With the pictures left out, restate exactly the part below that opens with the line containing "The binder meets" and closes with the line containing "F30D, overlaid on".

[Dataset entries]
* * * * * * *
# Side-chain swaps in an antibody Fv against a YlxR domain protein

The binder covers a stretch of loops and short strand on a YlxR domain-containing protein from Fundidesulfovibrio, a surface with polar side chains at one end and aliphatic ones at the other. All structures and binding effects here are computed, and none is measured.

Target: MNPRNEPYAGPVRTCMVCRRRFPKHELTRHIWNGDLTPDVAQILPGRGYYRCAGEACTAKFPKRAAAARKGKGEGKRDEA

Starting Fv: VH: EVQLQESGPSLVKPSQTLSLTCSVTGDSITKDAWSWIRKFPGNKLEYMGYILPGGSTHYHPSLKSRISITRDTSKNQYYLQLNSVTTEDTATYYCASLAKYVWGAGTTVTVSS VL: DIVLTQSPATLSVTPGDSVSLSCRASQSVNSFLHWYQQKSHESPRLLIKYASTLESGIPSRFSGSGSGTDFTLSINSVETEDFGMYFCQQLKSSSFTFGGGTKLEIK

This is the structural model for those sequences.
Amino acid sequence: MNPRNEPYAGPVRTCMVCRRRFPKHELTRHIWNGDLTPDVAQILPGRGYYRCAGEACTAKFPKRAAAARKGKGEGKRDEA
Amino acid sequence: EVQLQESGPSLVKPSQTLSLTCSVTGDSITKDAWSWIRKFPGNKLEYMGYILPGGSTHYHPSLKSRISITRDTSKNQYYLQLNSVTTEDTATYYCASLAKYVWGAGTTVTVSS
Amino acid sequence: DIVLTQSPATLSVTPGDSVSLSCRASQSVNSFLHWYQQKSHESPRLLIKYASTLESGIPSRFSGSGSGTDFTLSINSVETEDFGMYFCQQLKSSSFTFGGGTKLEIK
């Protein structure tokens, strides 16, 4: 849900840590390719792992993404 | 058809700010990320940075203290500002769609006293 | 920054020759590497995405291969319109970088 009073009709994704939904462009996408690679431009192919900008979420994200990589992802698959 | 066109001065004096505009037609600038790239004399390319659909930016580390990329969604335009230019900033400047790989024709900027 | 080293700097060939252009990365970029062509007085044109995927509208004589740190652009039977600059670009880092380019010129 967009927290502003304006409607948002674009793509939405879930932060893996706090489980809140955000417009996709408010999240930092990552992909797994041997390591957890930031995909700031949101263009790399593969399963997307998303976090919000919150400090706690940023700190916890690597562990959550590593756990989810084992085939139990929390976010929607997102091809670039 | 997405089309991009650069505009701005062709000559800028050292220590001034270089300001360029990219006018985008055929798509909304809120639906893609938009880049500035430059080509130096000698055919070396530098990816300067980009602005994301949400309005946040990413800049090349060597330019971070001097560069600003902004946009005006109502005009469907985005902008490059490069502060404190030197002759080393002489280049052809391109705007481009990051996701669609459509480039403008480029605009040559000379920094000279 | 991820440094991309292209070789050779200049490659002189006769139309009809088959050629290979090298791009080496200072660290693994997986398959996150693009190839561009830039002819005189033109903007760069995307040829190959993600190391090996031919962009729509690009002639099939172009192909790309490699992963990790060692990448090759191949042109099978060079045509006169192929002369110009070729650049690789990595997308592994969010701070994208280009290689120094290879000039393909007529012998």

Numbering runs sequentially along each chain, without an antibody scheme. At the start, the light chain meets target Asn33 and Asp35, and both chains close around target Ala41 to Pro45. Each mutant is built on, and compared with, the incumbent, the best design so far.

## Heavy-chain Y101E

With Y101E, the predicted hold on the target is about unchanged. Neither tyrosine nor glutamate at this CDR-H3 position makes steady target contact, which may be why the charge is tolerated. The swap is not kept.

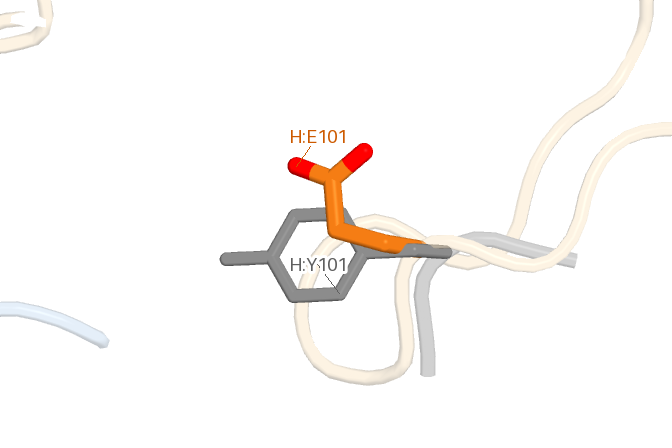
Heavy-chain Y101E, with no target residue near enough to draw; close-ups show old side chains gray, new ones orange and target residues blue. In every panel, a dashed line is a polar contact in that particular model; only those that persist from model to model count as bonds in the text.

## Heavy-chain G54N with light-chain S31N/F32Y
* * * * * * *
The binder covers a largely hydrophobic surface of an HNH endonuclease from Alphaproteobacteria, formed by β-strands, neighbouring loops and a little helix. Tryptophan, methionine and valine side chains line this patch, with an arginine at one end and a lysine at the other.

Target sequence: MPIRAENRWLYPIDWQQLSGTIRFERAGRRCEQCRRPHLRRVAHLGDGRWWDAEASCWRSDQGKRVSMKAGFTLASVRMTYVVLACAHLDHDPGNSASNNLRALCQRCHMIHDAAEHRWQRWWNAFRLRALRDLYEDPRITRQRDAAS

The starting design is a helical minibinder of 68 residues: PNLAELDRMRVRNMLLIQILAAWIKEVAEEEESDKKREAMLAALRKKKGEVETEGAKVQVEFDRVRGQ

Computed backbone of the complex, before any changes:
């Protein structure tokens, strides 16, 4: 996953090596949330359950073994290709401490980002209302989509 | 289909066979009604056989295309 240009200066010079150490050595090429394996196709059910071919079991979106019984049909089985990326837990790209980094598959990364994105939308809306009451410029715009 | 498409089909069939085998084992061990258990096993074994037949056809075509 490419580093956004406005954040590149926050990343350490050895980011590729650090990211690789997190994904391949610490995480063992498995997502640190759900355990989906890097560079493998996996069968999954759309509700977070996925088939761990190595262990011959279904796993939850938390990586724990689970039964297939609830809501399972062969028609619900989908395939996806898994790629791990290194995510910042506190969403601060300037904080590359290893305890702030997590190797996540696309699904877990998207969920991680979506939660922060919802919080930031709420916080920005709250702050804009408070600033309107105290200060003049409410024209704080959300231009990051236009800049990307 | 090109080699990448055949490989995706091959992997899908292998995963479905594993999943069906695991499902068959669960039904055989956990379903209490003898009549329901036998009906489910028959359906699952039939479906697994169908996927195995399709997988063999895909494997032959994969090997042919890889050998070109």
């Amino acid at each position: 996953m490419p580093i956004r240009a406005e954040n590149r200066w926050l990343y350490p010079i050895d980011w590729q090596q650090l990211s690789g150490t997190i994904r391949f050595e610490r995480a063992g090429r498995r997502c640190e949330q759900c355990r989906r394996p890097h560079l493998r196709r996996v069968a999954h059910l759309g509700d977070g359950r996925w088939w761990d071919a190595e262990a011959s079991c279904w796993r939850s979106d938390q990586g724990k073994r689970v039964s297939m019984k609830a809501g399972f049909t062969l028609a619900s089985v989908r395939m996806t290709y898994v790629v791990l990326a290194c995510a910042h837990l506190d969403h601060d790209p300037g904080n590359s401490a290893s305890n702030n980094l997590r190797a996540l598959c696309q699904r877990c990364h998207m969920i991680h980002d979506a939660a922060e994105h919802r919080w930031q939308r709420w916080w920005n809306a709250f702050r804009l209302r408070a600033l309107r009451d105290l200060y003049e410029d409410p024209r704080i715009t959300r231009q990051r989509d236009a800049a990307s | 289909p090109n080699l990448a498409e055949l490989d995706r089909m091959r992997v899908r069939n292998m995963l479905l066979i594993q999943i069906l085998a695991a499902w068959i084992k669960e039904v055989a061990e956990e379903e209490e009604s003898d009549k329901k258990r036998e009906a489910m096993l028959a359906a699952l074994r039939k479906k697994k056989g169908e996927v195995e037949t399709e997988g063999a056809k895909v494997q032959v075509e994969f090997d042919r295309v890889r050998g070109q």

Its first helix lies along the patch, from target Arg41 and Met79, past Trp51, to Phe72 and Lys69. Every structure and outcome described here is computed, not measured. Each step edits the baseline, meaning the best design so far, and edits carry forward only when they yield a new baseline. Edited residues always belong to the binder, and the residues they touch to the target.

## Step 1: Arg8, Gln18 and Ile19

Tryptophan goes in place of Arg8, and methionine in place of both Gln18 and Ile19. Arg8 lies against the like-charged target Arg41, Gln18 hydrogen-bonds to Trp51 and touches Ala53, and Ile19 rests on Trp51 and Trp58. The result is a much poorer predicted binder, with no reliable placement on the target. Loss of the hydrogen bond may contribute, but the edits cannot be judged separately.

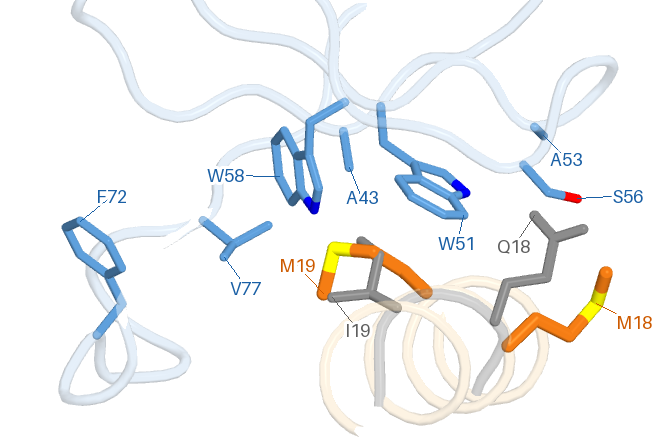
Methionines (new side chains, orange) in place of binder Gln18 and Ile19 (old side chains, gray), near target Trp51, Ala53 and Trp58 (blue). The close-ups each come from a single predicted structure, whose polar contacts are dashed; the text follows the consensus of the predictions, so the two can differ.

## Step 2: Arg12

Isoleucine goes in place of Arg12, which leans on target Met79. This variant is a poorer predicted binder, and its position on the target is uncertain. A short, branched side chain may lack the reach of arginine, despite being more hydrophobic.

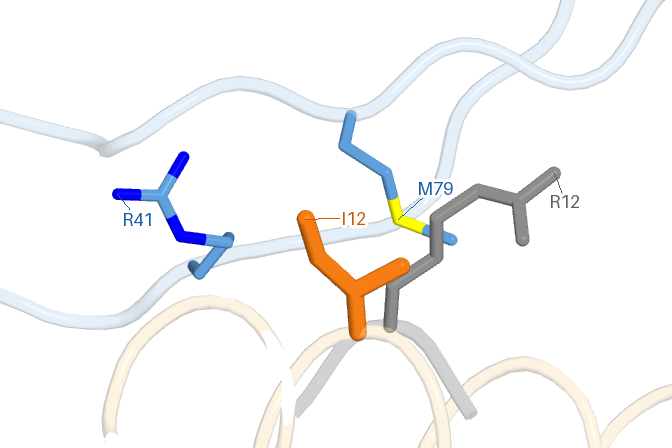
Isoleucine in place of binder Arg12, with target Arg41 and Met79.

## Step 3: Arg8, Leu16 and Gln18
* * * * * * *
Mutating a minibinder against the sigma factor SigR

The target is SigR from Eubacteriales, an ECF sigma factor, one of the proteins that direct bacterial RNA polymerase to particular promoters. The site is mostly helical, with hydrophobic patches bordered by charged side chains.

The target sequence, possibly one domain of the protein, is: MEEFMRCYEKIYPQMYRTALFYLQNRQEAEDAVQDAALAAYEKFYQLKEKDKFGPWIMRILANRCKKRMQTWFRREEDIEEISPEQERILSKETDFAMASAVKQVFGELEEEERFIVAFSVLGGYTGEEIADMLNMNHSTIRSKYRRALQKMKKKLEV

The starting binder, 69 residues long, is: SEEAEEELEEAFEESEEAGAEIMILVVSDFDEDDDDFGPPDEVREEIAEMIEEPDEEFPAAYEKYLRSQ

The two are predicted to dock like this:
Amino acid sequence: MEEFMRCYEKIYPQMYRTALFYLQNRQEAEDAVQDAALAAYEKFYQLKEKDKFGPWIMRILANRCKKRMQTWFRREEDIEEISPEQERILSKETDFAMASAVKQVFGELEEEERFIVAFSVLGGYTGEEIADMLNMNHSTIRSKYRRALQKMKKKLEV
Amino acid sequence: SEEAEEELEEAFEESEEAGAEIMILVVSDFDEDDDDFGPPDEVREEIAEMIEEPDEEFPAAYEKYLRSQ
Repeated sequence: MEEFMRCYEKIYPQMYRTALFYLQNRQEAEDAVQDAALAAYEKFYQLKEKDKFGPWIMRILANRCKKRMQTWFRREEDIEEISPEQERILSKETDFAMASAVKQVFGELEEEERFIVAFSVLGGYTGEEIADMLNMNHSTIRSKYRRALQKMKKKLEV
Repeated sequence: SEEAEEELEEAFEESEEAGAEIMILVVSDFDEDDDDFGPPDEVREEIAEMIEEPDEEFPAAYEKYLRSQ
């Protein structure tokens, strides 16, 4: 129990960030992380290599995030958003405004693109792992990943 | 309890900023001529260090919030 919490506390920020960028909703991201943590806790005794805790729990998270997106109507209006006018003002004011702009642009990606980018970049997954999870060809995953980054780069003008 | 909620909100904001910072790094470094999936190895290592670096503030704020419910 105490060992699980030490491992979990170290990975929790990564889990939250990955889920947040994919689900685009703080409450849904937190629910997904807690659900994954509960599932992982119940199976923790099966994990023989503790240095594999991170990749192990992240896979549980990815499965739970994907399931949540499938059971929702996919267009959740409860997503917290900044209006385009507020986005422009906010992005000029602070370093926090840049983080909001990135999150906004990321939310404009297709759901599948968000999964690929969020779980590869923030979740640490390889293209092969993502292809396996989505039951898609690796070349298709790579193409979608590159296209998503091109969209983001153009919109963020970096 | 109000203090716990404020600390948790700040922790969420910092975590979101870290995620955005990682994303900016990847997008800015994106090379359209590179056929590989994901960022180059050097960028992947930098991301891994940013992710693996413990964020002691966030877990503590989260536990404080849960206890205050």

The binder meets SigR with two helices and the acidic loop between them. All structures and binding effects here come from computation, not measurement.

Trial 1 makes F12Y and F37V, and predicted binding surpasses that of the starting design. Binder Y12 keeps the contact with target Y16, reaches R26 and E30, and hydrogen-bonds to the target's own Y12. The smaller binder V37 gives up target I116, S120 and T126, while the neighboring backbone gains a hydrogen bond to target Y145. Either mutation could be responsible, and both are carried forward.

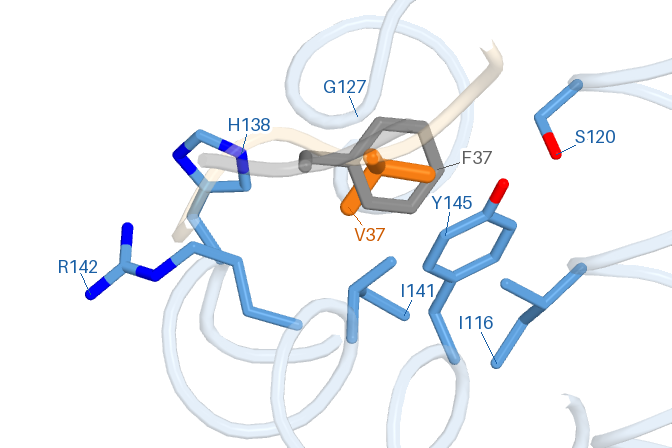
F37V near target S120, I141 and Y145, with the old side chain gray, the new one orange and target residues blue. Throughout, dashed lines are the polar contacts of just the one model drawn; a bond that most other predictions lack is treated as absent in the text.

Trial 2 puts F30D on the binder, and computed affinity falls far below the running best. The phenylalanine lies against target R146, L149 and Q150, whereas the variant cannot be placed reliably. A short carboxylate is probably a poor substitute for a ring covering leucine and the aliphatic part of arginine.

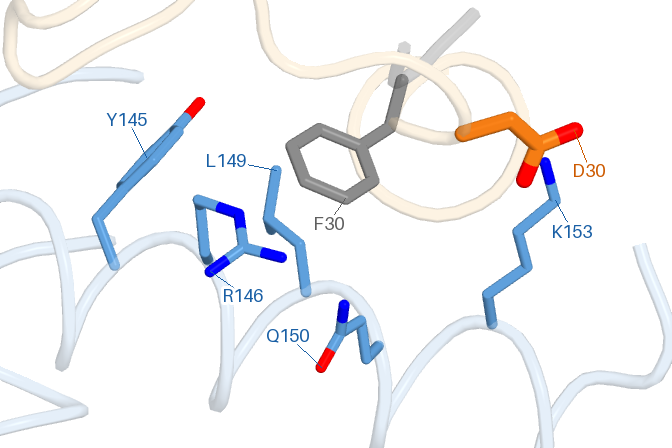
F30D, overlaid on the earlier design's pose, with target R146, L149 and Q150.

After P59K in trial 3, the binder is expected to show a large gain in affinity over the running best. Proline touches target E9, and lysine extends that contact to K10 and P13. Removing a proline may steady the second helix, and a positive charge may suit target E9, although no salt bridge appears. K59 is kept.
* * * * * * *
Response to this exercise:
The binder meets SigR with two helices and the acidic loop between them. All structures and binding effects here come from computation, not measurement.

Trial 1 makes F12Y and F37V, and predicted binding surpasses that of the starting design. Binder Y12 keeps the contact with target Y16, reaches R26 and E30, and hydrogen-bonds to the target's own Y12. The smaller binder V37 gives up target I116, S120 and T126, while the neighboring backbone gains a hydrogen bond to target Y145. Either mutation could be responsible, and both are carried forward.

F37V near target S120, I141 and Y145, with the old side chain gray, the new one orange and target residues blue. Throughout, dashed lines are the polar contacts of just the one model drawn; a bond that most other predictions lack is treated as absent in the text.

Trial 2 puts F30D on the binder, and computed affinity falls far below the running best. The phenylalanine lies against target R146, L149 and Q150, whereas the variant cannot be placed reliably. A short carboxylate is probably a poor substitute for a ring covering leucine and the aliphatic part of arginine.

F30D, overlaid on the earlier design's pose, with target R146, L149 and Q150.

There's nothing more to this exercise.